**Your objective**
Check every line below for the word "pose" and give only the number of lines where it appears.

···

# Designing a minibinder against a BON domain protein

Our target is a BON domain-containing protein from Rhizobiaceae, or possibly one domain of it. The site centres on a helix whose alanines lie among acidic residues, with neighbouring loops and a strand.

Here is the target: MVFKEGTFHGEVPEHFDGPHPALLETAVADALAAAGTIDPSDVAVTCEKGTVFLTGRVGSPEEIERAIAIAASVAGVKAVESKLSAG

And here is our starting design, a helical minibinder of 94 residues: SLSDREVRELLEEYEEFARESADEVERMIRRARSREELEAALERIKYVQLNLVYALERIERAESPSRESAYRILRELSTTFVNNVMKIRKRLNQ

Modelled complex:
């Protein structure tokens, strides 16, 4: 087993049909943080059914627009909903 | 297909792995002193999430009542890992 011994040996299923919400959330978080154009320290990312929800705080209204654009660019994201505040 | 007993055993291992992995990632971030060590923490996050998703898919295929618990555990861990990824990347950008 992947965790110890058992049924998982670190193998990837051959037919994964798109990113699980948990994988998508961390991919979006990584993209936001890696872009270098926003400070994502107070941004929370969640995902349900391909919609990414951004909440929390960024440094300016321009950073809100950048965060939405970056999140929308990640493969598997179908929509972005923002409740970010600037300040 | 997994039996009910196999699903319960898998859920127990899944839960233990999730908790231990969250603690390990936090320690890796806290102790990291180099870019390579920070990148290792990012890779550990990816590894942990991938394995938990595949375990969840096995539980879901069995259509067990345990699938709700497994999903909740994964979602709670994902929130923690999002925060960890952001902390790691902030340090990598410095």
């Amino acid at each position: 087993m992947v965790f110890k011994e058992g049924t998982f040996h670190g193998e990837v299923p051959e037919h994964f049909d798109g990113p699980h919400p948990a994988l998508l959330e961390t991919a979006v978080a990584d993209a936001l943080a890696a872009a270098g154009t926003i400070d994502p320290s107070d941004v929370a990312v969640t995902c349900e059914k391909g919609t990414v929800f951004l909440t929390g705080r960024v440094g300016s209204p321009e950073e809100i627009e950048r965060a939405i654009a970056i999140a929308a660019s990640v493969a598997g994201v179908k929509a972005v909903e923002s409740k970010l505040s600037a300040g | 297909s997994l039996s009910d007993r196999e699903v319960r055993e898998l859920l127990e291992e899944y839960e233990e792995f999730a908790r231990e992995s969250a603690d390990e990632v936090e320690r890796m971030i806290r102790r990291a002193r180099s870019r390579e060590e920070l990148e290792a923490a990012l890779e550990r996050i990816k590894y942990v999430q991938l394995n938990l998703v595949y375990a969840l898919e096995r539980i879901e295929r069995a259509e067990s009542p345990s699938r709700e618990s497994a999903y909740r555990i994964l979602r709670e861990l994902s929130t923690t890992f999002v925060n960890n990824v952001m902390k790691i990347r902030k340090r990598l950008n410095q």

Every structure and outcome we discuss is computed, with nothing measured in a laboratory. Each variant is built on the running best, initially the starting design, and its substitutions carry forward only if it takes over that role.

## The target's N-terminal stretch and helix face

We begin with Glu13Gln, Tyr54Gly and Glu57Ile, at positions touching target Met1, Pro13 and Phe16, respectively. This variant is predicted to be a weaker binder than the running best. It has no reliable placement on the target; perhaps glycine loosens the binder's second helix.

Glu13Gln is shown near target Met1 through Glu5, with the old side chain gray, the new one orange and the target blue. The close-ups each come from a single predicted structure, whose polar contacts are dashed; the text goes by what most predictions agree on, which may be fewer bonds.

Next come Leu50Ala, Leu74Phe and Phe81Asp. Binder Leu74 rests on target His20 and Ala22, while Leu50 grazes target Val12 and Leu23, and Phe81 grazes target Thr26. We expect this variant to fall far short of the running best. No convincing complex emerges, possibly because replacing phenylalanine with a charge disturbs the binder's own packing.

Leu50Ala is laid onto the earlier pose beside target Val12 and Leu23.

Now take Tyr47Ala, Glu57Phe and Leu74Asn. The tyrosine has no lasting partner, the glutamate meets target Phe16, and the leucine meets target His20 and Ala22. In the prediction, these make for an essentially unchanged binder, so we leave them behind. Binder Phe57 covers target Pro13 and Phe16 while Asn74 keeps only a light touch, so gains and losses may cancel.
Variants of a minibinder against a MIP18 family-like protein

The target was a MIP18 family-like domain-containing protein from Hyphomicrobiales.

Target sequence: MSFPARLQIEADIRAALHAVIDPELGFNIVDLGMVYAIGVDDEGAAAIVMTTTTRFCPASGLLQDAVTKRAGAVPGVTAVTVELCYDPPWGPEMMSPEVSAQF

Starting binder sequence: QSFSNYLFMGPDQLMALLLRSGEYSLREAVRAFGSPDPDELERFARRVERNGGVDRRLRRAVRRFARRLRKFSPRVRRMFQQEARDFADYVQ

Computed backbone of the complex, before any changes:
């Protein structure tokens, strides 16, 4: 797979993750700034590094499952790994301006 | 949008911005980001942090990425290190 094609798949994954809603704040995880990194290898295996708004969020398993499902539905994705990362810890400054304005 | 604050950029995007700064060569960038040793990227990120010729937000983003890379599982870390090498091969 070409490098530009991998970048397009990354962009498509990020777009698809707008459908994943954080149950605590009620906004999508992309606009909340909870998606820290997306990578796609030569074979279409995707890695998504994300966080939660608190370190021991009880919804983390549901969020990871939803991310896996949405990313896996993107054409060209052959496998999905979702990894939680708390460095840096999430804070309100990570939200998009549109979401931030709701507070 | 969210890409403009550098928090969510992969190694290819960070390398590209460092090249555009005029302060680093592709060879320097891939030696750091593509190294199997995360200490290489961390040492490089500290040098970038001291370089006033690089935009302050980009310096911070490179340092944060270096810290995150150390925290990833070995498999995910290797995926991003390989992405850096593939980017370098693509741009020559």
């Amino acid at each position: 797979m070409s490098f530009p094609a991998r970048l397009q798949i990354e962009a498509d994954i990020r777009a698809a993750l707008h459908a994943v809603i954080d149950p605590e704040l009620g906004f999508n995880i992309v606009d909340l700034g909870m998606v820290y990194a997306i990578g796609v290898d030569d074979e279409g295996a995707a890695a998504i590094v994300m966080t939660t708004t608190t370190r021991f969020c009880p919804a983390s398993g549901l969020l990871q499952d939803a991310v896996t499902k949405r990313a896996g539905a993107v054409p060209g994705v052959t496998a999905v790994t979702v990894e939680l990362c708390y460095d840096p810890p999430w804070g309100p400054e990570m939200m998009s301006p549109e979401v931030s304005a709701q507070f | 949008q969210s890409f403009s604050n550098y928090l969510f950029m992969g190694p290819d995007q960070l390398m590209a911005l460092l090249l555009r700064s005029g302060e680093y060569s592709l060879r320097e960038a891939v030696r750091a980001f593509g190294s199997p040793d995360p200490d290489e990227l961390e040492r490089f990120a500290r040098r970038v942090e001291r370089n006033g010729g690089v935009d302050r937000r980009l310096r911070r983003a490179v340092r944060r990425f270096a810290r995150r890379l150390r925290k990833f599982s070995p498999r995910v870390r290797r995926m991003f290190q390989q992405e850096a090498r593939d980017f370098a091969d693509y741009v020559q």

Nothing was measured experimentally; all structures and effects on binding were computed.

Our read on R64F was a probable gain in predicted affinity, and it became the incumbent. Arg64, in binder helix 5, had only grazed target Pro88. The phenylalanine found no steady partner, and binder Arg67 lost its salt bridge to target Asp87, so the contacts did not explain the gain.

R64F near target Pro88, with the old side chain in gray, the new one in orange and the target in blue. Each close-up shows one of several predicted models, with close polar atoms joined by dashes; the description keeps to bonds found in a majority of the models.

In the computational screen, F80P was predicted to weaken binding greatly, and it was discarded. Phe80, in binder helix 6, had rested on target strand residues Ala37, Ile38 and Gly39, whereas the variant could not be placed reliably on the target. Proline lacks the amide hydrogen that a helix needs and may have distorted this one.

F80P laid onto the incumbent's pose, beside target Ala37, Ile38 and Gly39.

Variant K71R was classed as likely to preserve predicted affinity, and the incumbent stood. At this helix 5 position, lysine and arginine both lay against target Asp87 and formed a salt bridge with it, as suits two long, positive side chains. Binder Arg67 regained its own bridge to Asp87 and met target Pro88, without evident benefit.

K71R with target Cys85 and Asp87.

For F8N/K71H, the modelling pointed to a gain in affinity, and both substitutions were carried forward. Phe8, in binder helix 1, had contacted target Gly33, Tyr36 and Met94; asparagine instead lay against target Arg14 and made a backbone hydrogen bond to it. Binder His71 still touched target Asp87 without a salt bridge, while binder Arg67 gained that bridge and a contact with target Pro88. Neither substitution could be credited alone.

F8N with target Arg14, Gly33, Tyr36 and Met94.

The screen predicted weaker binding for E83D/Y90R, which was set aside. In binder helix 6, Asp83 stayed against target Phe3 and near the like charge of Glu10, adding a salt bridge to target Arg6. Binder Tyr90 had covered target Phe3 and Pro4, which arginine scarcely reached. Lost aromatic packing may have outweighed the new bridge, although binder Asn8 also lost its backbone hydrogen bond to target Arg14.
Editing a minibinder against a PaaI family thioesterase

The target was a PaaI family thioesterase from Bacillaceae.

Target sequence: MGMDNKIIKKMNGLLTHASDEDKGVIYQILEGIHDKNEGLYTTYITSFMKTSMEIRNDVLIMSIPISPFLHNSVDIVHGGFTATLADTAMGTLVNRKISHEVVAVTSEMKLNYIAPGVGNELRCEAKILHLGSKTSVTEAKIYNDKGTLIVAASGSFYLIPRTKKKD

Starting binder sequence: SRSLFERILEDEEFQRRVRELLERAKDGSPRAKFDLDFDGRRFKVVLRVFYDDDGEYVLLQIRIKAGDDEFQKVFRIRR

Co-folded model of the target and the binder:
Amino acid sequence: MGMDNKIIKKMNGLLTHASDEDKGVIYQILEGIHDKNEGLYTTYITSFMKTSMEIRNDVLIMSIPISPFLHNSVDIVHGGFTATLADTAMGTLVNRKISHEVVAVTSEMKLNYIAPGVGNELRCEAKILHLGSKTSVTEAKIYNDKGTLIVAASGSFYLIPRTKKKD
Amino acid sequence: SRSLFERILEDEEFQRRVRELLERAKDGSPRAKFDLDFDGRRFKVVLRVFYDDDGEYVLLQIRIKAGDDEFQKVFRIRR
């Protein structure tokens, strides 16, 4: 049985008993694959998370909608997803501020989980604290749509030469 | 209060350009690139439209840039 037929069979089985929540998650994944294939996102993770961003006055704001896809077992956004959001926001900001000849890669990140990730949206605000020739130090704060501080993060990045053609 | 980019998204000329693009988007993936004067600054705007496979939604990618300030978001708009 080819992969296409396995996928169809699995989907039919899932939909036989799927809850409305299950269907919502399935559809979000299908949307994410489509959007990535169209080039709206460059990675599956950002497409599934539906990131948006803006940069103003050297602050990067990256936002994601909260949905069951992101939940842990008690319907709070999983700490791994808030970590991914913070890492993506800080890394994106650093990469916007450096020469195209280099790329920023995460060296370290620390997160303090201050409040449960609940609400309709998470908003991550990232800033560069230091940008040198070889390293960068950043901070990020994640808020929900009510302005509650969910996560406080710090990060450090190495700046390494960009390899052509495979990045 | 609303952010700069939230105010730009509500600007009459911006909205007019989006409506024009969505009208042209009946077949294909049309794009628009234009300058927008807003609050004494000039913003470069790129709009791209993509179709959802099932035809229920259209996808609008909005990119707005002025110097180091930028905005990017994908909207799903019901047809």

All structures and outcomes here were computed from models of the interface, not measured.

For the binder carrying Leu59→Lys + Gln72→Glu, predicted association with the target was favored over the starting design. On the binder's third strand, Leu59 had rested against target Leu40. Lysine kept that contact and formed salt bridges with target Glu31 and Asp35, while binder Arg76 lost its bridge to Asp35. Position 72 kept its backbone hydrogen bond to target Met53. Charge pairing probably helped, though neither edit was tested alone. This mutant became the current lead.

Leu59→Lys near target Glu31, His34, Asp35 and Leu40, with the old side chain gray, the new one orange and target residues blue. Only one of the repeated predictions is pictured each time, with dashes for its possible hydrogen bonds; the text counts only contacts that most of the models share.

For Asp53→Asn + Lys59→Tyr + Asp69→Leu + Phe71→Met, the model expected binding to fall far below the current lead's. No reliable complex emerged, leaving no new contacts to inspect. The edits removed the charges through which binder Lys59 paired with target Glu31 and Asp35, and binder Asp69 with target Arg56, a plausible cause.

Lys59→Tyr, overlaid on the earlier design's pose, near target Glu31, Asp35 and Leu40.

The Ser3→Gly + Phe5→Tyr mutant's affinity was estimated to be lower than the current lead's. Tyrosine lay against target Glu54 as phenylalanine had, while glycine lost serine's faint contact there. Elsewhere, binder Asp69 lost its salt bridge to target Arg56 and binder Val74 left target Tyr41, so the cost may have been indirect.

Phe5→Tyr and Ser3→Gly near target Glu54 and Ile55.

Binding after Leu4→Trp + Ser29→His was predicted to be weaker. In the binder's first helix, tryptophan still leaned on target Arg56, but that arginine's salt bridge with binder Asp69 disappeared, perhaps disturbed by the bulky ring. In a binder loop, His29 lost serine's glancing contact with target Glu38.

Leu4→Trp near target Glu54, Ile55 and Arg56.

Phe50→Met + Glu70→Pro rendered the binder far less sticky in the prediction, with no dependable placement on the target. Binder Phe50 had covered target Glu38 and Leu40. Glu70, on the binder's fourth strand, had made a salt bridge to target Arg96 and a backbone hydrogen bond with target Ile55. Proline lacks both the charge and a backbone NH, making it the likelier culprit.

···

**Response below**
3